(Stored data)
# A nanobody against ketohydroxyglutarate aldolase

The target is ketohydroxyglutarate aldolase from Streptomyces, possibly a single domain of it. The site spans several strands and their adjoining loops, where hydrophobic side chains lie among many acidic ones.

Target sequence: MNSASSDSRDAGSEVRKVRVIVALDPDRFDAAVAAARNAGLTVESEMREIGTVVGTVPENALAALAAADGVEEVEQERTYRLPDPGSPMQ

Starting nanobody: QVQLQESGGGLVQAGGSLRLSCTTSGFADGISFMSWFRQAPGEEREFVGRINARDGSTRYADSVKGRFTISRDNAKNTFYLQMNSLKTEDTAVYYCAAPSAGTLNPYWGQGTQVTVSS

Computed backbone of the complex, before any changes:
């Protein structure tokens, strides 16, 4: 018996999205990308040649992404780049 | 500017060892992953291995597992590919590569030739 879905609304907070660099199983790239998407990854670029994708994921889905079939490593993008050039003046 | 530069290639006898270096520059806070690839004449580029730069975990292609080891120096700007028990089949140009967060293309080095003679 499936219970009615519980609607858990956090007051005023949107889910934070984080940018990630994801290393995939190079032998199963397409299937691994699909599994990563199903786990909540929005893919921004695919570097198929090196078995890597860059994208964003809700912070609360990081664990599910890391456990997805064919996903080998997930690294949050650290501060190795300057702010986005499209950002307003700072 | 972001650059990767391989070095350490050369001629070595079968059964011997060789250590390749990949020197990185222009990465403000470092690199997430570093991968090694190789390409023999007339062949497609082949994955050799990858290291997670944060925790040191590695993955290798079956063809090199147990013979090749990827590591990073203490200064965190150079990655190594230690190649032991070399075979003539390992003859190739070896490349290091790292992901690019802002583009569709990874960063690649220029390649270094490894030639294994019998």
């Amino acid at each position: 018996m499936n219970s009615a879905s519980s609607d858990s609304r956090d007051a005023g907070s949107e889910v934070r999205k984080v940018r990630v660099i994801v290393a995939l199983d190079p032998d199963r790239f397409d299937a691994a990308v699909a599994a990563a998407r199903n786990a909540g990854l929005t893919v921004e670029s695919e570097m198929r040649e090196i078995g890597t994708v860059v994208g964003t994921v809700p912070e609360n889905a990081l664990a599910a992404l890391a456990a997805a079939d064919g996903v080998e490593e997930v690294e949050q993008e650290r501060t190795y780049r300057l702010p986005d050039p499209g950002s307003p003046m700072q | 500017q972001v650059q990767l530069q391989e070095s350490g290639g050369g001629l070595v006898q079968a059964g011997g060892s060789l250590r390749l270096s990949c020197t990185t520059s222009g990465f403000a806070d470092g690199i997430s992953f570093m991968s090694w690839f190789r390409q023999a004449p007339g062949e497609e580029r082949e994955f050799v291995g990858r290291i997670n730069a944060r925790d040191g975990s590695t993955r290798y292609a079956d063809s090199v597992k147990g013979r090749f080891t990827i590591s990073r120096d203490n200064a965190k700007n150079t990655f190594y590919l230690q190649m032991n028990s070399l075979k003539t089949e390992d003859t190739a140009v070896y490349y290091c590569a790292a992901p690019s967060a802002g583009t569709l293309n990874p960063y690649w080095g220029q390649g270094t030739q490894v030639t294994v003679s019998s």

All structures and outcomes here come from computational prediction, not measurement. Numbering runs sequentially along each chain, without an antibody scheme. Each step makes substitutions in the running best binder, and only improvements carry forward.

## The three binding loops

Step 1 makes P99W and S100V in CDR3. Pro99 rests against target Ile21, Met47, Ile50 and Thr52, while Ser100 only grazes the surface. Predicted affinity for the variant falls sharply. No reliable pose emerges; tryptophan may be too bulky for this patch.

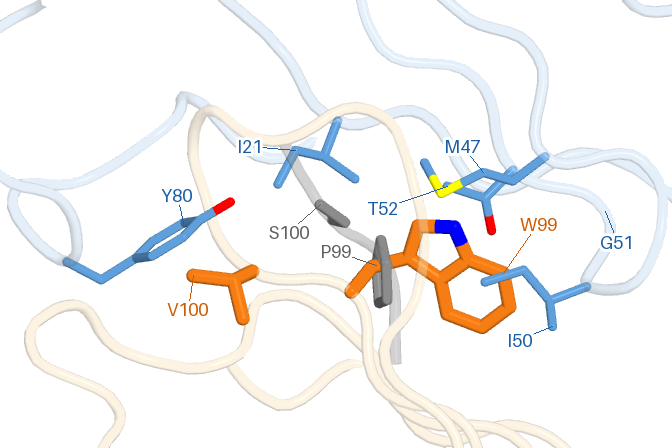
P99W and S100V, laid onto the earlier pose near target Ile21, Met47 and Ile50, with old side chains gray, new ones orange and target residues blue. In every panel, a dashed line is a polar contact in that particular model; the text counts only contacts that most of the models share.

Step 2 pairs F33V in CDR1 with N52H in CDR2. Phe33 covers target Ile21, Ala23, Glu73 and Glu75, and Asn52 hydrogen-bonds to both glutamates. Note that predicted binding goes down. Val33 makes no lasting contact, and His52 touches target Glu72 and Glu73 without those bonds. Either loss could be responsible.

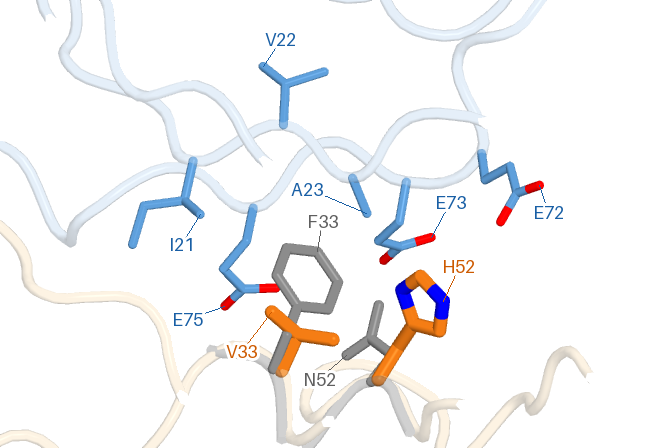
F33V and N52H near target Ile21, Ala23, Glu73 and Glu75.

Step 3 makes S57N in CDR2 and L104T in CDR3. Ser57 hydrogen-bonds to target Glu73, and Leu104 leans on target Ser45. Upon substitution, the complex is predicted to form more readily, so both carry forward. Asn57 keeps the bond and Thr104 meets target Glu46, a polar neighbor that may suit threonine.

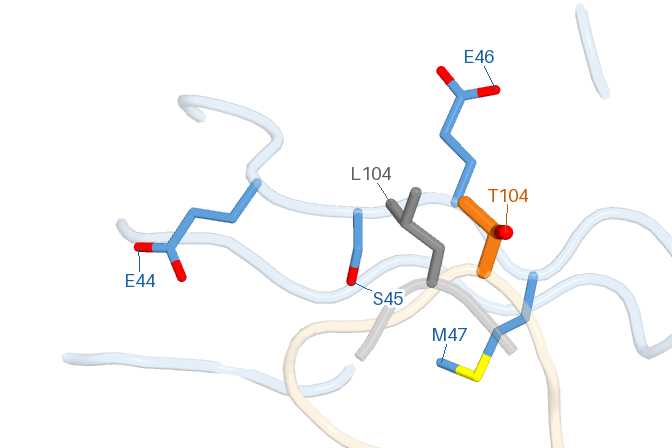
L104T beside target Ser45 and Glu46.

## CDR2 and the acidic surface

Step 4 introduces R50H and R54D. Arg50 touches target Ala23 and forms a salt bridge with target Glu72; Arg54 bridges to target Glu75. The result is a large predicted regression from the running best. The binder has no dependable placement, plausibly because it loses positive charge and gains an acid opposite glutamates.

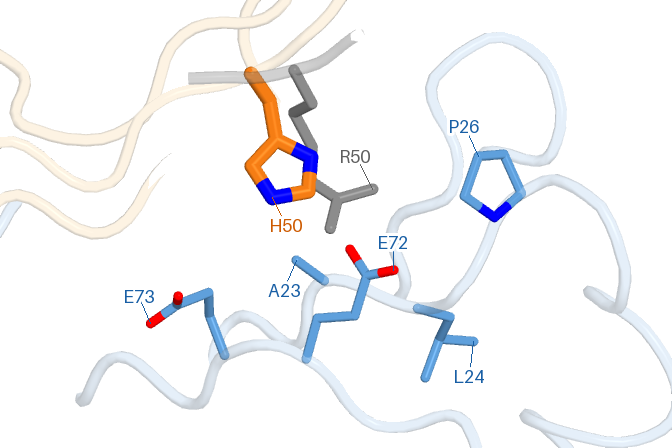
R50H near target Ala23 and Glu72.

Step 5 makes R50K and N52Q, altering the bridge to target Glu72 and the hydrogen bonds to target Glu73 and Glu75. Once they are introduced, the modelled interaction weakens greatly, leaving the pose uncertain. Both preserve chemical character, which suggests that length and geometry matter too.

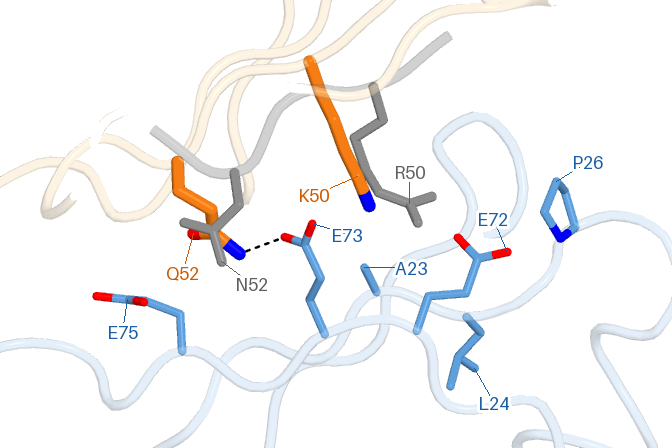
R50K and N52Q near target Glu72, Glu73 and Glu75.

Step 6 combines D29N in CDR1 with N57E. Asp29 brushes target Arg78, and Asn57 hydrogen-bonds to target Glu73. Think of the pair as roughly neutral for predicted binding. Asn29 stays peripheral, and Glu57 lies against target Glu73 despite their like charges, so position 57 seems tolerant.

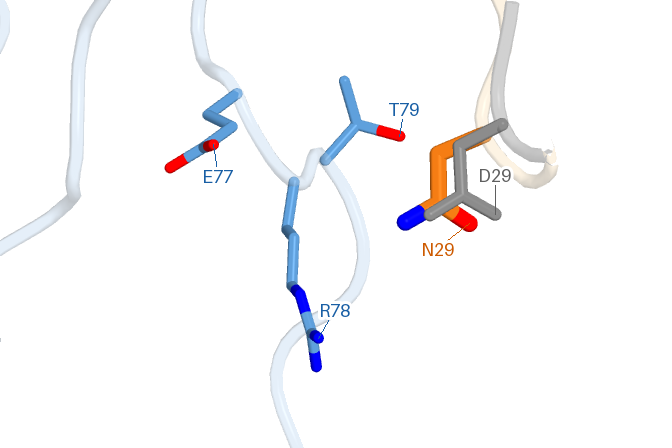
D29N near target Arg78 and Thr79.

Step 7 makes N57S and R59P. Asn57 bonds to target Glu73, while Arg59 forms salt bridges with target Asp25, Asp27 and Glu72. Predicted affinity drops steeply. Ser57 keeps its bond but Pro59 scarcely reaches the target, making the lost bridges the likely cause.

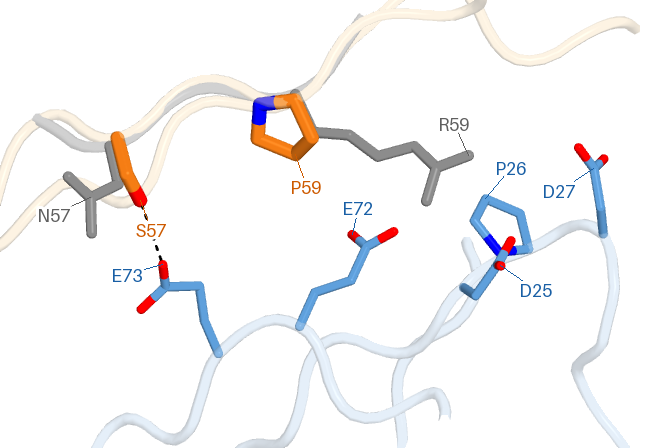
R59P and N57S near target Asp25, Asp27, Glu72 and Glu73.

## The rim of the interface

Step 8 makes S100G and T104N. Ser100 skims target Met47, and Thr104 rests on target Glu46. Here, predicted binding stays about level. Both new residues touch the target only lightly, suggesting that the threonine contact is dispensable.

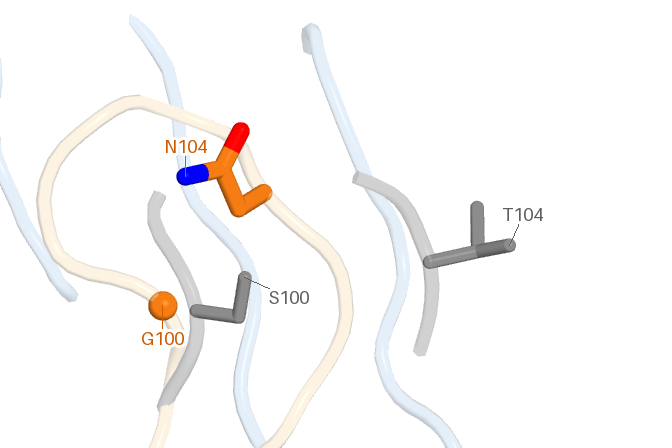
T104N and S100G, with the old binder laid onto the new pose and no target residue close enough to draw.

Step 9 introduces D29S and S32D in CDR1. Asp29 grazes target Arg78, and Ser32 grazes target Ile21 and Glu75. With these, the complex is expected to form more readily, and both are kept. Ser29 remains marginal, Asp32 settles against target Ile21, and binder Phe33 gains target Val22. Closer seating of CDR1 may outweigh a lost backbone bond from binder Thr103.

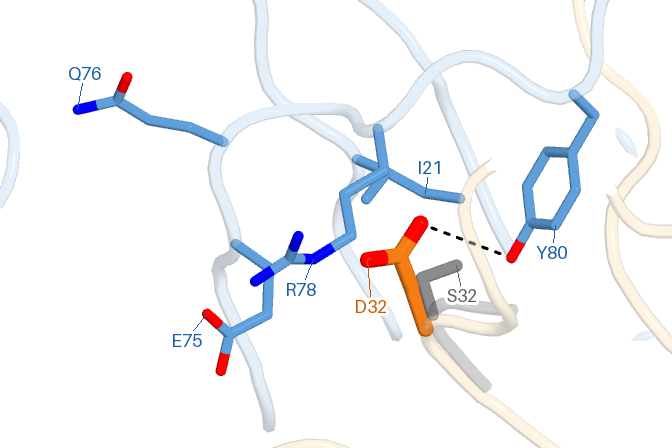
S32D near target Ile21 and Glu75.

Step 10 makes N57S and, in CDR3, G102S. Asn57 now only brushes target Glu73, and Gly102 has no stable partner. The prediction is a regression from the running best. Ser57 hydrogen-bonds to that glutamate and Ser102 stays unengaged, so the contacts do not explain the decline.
(End Stored data)
- **Your instructions**
Leave out the pictures, and give all the records again exactly.

- **Solution to this problem**
# A nanobody against ketohydroxyglutarate aldolase

The target is ketohydroxyglutarate aldolase from Streptomyces, possibly a single domain of it. The site spans several strands and their adjoining loops, where hydrophobic side chains lie among many acidic ones.

Target sequence: MNSASSDSRDAGSEVRKVRVIVALDPDRFDAAVAAARNAGLTVESEMREIGTVVGTVPENALAALAAADGVEEVEQERTYRLPDPGSPMQ

Starting nanobody: QVQLQESGGGLVQAGGSLRLSCTTSGFADGISFMSWFRQAPGEEREFVGRINARDGSTRYADSVKGRFTISRDNAKNTFYLQMNSLKTEDTAVYYCAAPSAGTLNPYWGQGTQVTVSS

Computed backbone of the complex, before any changes:
């Protein structure tokens, strides 16, 4: 018996999205990308040649992404780049 | 500017060892992953291995597992590919590569030739 879905609304907070660099199983790239998407990854670029994708994921889905079939490593993008050039003046 | 530069290639006898270096520059806070690839004449580029730069975990292609080891120096700007028990089949140009967060293309080095003679 499936219970009615519980609607858990956090007051005023949107889910934070984080940018990630994801290393995939190079032998199963397409299937691994699909599994990563199903786990909540929005893919921004695919570097198929090196078995890597860059994208964003809700912070609360990081664990599910890391456990997805064919996903080998997930690294949050650290501060190795300057702010986005499209950002307003700072 | 972001650059990767391989070095350490050369001629070595079968059964011997060789250590390749990949020197990185222009990465403000470092690199997430570093991968090694190789390409023999007339062949497609082949994955050799990858290291997670944060925790040191590695993955290798079956063809090199147990013979090749990827590591990073203490200064965190150079990655190594230690190649032991070399075979003539390992003859190739070896490349290091790292992901690019802002583009569709990874960063690649220029390649270094490894030639294994019998």
């Amino acid at each position: 018996m499936n219970s009615a879905s519980s609607d858990s609304r956090d007051a005023g907070s949107e889910v934070r999205k984080v940018r990630v660099i994801v290393a995939l199983d190079p032998d199963r790239f397409d299937a691994a990308v699909a599994a990563a998407r199903n786990a909540g990854l929005t893919v921004e670029s695919e570097m198929r040649e090196i078995g890597t994708v860059v994208g964003t994921v809700p912070e609360n889905a990081l664990a599910a992404l890391a456990a997805a079939d064919g996903v080998e490593e997930v690294e949050q993008e650290r501060t190795y780049r300057l702010p986005d050039p499209g950002s307003p003046m700072q | 500017q972001v650059q990767l530069q391989e070095s350490g290639g050369g001629l070595v006898q079968a059964g011997g060892s060789l250590r390749l270096s990949c020197t990185t520059s222009g990465f403000a806070d470092g690199i997430s992953f570093m991968s090694w690839f190789r390409q023999a004449p007339g062949e497609e580029r082949e994955f050799v291995g990858r290291i997670n730069a944060r925790d040191g975990s590695t993955r290798y292609a079956d063809s090199v597992k147990g013979r090749f080891t990827i590591s990073r120096d203490n200064a965190k700007n150079t990655f190594y590919l230690q190649m032991n028990s070399l075979k003539t089949e390992d003859t190739a140009v070896y490349y290091c590569a790292a992901p690019s967060a802002g583009t569709l293309n990874p960063y690649w080095g220029q390649g270094t030739q490894v030639t294994v003679s019998s």

All structures and outcomes here come from computational prediction, not measurement. Numbering runs sequentially along each chain, without an antibody scheme. Each step makes substitutions in the running best binder, and only improvements carry forward.

## The three binding loops

Step 1 makes P99W and S100V in CDR3. Pro99 rests against target Ile21, Met47, Ile50 and Thr52, while Ser100 only grazes the surface. Predicted affinity for the variant falls sharply. No reliable pose emerges; tryptophan may be too bulky for this patch.

P99W and S100V, laid onto the earlier pose near target Ile21, Met47 and Ile50, with old side chains gray, new ones orange and target residues blue. In every panel, a dashed line is a polar contact in that particular model; the text counts only contacts that most of the models share.

Step 2 pairs F33V in CDR1 with N52H in CDR2. Phe33 covers target Ile21, Ala23, Glu73 and Glu75, and Asn52 hydrogen-bonds to both glutamates. Note that predicted binding goes down. Val33 makes no lasting contact, and His52 touches target Glu72 and Glu73 without those bonds. Either loss could be responsible.

F33V and N52H near target Ile21, Ala23, Glu73 and Glu75.

Step 3 makes S57N in CDR2 and L104T in CDR3. Ser57 hydrogen-bonds to target Glu73, and Leu104 leans on target Ser45. Upon substitution, the complex is predicted to form more readily, so both carry forward. Asn57 keeps the bond and Thr104 meets target Glu46, a polar neighbor that may suit threonine.

L104T beside target Ser45 and Glu46.

## CDR2 and the acidic surface

Step 4 introduces R50H and R54D. Arg50 touches target Ala23 and forms a salt bridge with target Glu72; Arg54 bridges to target Glu75. The result is a large predicted regression from the running best. The binder has no dependable placement, plausibly because it loses positive charge and gains an acid opposite glutamates.

R50H near target Ala23 and Glu72.

Step 5 makes R50K and N52Q, altering the bridge to target Glu72 and the hydrogen bonds to target Glu73 and Glu75. Once they are introduced, the modelled interaction weakens greatly, leaving the pose uncertain. Both preserve chemical character, which suggests that length and geometry matter too.

R50K and N52Q near target Glu72, Glu73 and Glu75.

Step 6 combines D29N in CDR1 with N57E. Asp29 brushes target Arg78, and Asn57 hydrogen-bonds to target Glu73. Think of the pair as roughly neutral for predicted binding. Asn29 stays peripheral, and Glu57 lies against target Glu73 despite their like charges, so position 57 seems tolerant.

D29N near target Arg78 and Thr79.

Step 7 makes N57S and R59P. Asn57 bonds to target Glu73, while Arg59 forms salt bridges with target Asp25, Asp27 and Glu72. Predicted affinity drops steeply. Ser57 keeps its bond but Pro59 scarcely reaches the target, making the lost bridges the likely cause.

R59P and N57S near target Asp25, Asp27, Glu72 and Glu73.

## The rim of the interface

Step 8 makes S100G and T104N. Ser100 skims target Met47, and Thr104 rests on target Glu46. Here, predicted binding stays about level. Both new residues touch the target only lightly, suggesting that the threonine contact is dispensable.

T104N and S100G, with the old binder laid onto the new pose and no target residue close enough to draw.

Step 9 introduces D29S and S32D in CDR1. Asp29 grazes target Arg78, and Ser32 grazes target Ile21 and Glu75. With these, the complex is expected to form more readily, and both are kept. Ser29 remains marginal, Asp32 settles against target Ile21, and binder Phe33 gains target Val22. Closer seating of CDR1 may outweigh a lost backbone bond from binder Thr103.

S32D near target Ile21 and Glu75.

Step 10 makes N57S and, in CDR3, G102S. Asn57 now only brushes target Glu73, and Gly102 has no stable partner. The prediction is a regression from the running best. Ser57 hydrogen-bonds to that glutamate and Ser102 stays unengaged, so the contacts do not explain the decline.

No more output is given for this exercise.